Obviously, all of us have different ways of reaching decisions.  What we ultimately want is to land comfortably on one side of a debate -- stay or go? Travel or settle down? Delay or get moving? After much internal and external debate, I decided to take the year and transition to a new life and locale.

However, to reach the decision was for me a complicated process.  Once all the practical financial pieces were considered as well as the practical aspects of closing my practice, selling our home and all that, the real work began, the emotional work. I allowed the therapist part of my brain to contemplate the outcome of any decision.  As I visualized the future,  I imagined what it would feel like to cycle for three hours without concern about rushing to my next task, to prepare dinner in a leisurely manner, to travel longer than the typical two weeks. I also started considering my future self, envisioning who I might be in the future.  At various times, I played out different scenarios in my mind, fantasizing what staying two more years in Chicago would look like and feel like. Images of dragging myself through another polar vortex winter with its minus 15 degree temperatures came to mind as did visions of hot, humid summers. I compared those images with what it might feel like to, if the weather or routine got to me, "pick up and go" (a favorite expression of my retired husband). I imagined I would feel free.

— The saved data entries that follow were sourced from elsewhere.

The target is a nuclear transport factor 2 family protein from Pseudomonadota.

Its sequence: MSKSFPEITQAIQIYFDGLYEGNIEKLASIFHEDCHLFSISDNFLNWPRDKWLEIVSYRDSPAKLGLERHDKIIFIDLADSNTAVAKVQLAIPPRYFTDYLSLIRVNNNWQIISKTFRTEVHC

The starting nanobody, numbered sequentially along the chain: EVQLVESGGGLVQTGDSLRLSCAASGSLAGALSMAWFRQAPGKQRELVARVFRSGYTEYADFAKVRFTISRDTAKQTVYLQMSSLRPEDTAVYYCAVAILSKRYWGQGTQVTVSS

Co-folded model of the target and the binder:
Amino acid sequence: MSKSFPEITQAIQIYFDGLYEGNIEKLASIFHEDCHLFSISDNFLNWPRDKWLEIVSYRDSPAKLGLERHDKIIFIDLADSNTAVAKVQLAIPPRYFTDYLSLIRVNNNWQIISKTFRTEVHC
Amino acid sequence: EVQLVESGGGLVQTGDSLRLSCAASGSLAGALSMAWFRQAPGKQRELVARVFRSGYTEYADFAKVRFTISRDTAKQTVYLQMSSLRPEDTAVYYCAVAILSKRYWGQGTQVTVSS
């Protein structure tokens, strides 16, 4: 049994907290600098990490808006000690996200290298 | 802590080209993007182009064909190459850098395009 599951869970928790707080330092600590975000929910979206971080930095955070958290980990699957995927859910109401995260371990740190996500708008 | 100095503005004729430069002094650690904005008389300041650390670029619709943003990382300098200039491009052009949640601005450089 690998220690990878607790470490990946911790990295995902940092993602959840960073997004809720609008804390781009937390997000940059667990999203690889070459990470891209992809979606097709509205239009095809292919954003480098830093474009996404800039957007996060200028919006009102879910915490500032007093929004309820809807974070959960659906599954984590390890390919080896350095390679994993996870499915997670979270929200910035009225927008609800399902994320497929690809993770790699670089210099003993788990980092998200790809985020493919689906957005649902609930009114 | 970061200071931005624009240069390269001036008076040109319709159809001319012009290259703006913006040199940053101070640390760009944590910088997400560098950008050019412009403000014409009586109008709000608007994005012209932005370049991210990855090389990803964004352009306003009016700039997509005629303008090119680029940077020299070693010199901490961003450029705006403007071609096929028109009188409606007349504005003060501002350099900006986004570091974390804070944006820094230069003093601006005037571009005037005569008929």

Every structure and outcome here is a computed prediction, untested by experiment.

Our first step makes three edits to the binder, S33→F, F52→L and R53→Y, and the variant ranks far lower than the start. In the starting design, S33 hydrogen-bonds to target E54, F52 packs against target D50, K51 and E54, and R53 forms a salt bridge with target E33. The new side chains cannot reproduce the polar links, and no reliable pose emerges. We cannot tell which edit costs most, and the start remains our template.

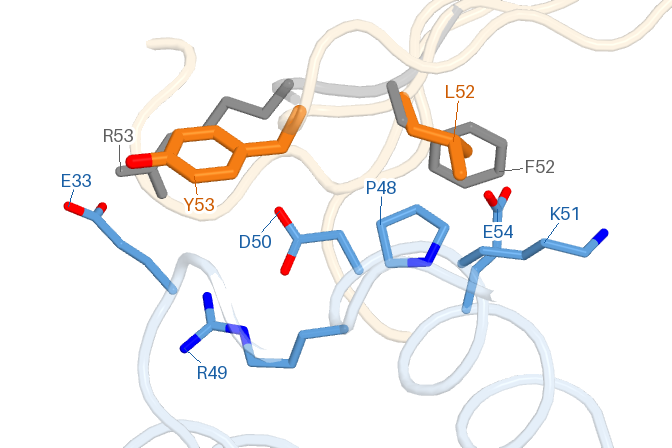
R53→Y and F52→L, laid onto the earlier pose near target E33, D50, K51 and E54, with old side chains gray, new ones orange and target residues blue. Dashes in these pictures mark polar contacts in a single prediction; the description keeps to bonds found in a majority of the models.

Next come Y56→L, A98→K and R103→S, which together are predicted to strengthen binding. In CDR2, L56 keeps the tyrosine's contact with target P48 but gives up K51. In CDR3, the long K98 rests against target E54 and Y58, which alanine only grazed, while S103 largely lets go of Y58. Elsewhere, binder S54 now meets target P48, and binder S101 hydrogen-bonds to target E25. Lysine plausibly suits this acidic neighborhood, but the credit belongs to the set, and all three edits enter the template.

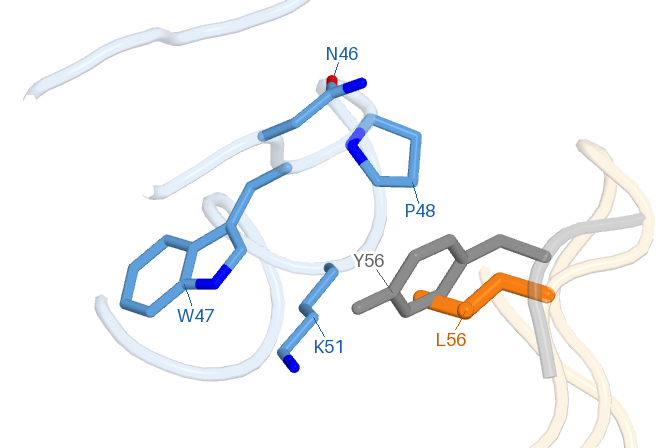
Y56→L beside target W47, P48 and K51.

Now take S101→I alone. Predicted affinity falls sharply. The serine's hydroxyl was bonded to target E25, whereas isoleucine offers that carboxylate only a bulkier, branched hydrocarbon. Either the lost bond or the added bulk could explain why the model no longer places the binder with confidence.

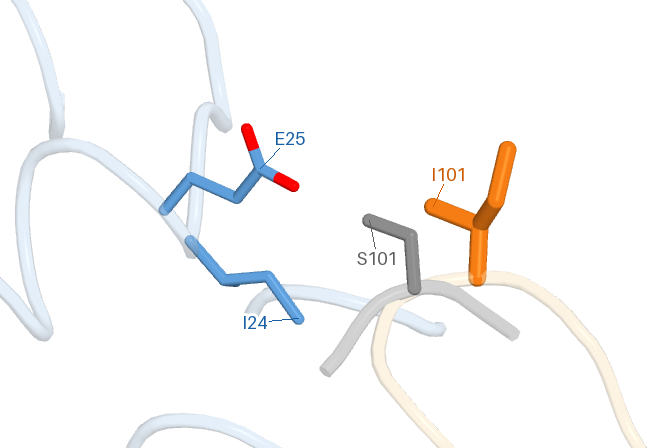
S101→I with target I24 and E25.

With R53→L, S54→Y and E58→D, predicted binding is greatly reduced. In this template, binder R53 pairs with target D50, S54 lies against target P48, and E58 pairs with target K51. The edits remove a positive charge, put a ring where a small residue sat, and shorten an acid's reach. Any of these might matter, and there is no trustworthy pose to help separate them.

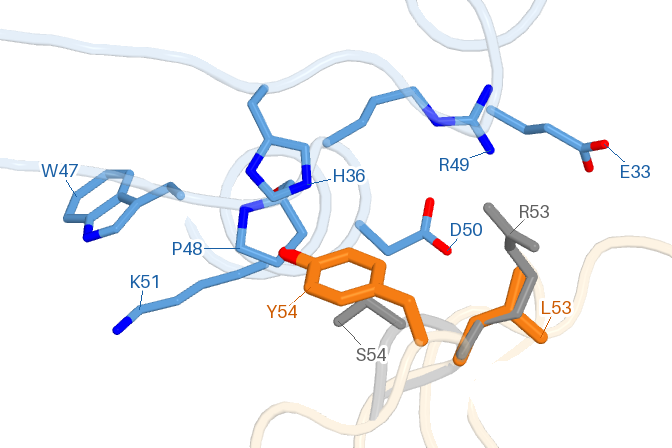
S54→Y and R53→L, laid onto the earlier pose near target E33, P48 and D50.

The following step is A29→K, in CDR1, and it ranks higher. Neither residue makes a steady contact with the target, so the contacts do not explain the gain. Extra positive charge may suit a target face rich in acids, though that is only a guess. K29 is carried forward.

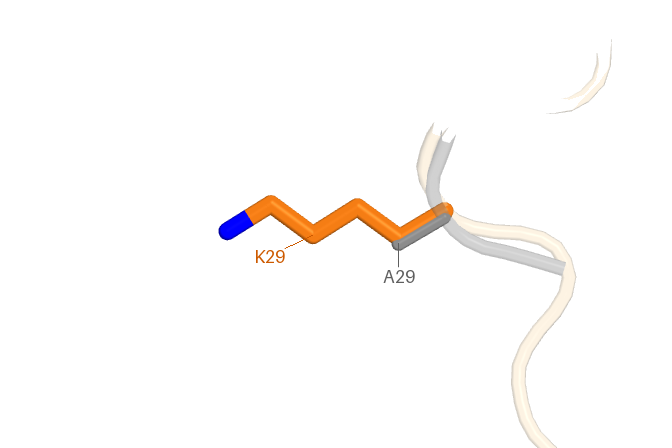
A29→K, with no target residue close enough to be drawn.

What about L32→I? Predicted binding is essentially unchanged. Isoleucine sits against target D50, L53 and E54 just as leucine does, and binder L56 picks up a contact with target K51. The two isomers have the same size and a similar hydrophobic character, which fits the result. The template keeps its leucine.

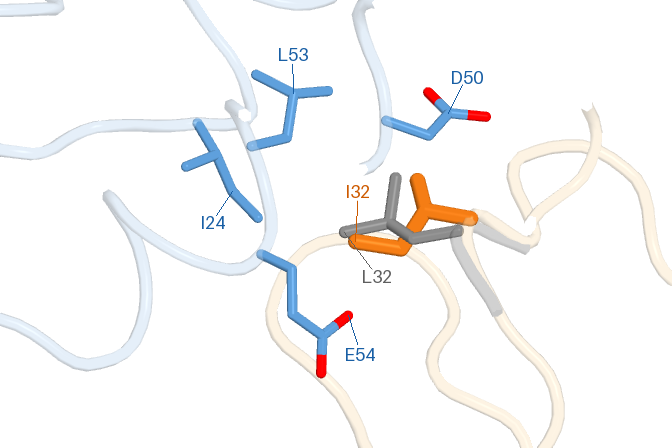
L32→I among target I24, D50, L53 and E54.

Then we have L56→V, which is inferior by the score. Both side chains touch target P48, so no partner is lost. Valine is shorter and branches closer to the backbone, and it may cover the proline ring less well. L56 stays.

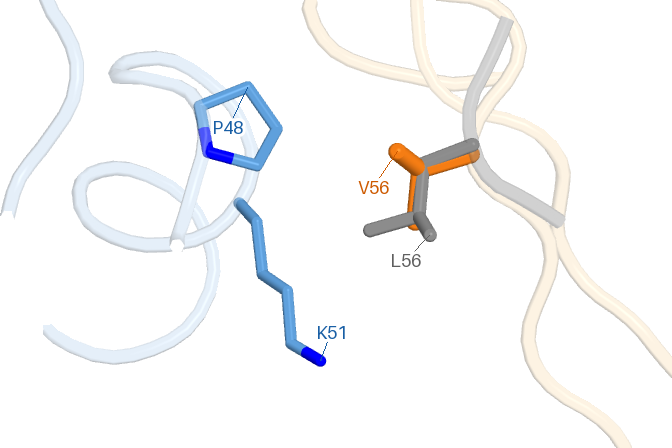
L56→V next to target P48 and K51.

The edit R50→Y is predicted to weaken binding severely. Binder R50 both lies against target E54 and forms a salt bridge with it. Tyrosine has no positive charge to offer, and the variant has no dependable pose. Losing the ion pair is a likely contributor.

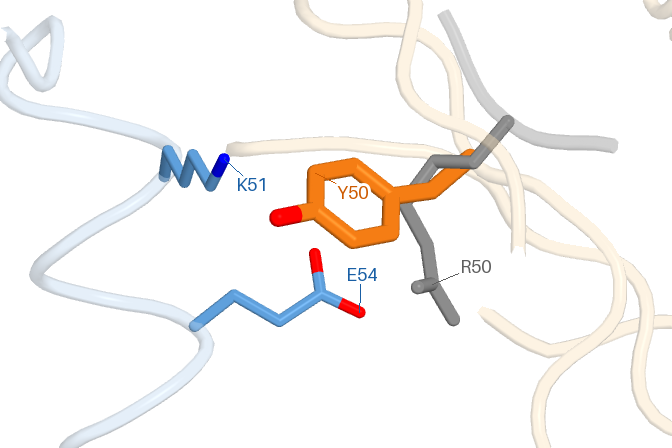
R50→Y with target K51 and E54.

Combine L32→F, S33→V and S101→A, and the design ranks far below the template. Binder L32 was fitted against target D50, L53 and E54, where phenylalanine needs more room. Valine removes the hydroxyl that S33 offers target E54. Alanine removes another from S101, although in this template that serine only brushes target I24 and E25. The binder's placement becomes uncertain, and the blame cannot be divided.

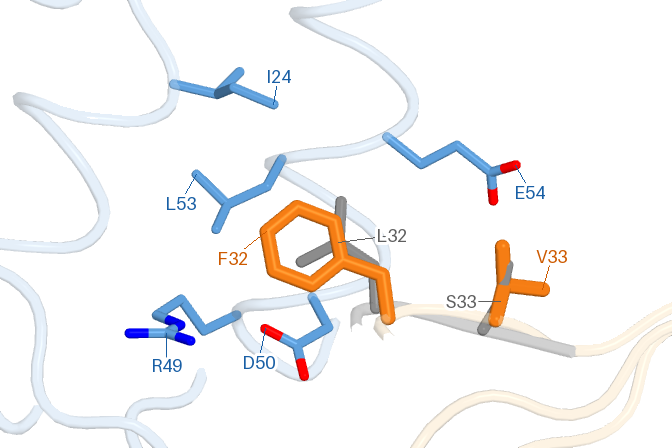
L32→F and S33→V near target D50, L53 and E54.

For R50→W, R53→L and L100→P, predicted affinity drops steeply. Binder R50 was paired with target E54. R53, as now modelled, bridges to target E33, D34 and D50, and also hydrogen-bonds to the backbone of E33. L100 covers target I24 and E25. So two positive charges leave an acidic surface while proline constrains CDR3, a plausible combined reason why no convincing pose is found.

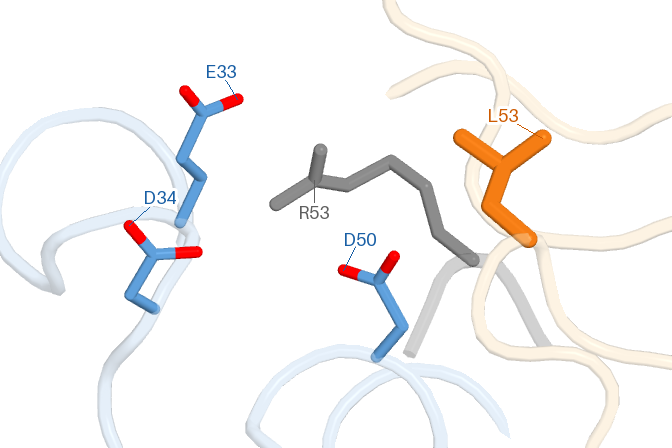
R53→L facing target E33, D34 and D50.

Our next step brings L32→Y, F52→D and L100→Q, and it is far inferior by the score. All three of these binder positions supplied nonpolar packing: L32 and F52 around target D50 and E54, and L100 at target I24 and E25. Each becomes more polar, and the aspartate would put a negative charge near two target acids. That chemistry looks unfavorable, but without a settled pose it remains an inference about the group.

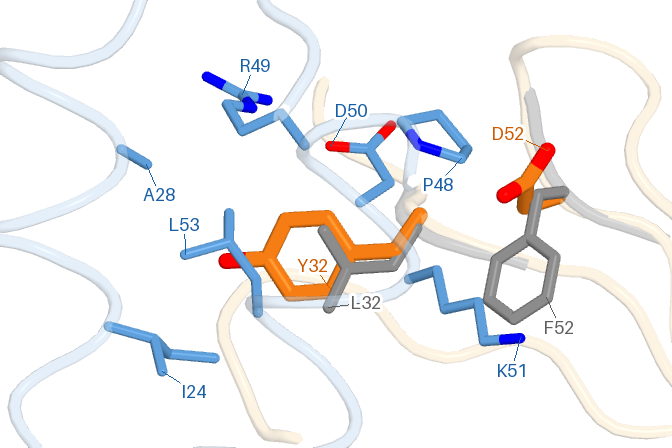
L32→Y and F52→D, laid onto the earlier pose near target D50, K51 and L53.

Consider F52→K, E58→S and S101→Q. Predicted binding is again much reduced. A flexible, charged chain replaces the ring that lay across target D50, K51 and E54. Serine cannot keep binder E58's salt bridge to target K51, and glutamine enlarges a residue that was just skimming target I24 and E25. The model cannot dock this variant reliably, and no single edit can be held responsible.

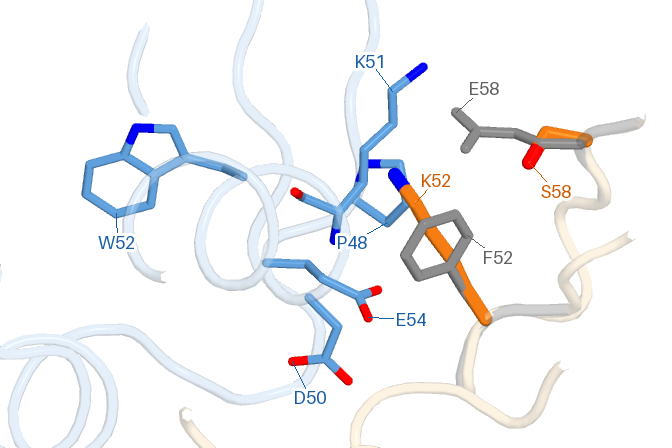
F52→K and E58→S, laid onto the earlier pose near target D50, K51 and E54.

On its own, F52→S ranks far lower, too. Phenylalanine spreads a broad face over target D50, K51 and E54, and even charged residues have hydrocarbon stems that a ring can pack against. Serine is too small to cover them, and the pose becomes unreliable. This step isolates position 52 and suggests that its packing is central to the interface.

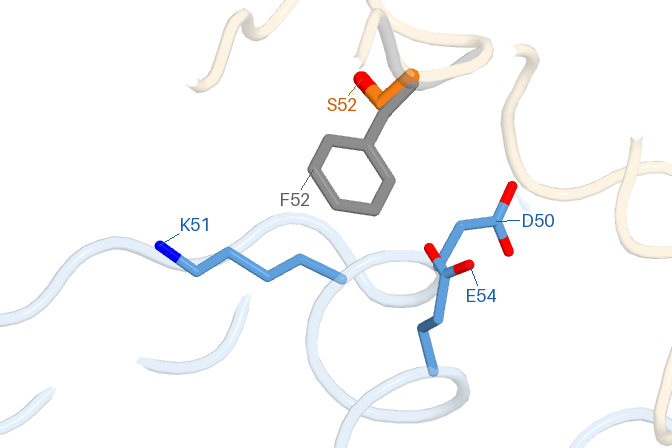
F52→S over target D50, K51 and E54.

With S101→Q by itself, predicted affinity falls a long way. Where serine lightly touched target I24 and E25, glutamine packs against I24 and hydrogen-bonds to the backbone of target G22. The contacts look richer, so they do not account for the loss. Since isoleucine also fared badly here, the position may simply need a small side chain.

But in all honesty, my lived experience also factored into deciding when to make the transition. Life experience is a great teacher and we are lucky if we learn lessons on the first pass. My own mother died of a sudden heart attack at age 55, never having experienced retirement freedom. That early loss was instructive. In more recent years, a beloved brother-in-law passed at age 62 with not much more than a month between diagnosis and death. A much cherished teacher, mentor, clinical consultant and friend died at age 55. We were the same age. Folks my own age were dying, slightly older family members were dying, friends and family members were suddenly challenged by serious illnesses. I understood in a deep way that life is finite, presents without guarantees, should not be taken for granted.  Life is a great teacher. I paid attention to its lessons and landed on the side of now is the time for a transition.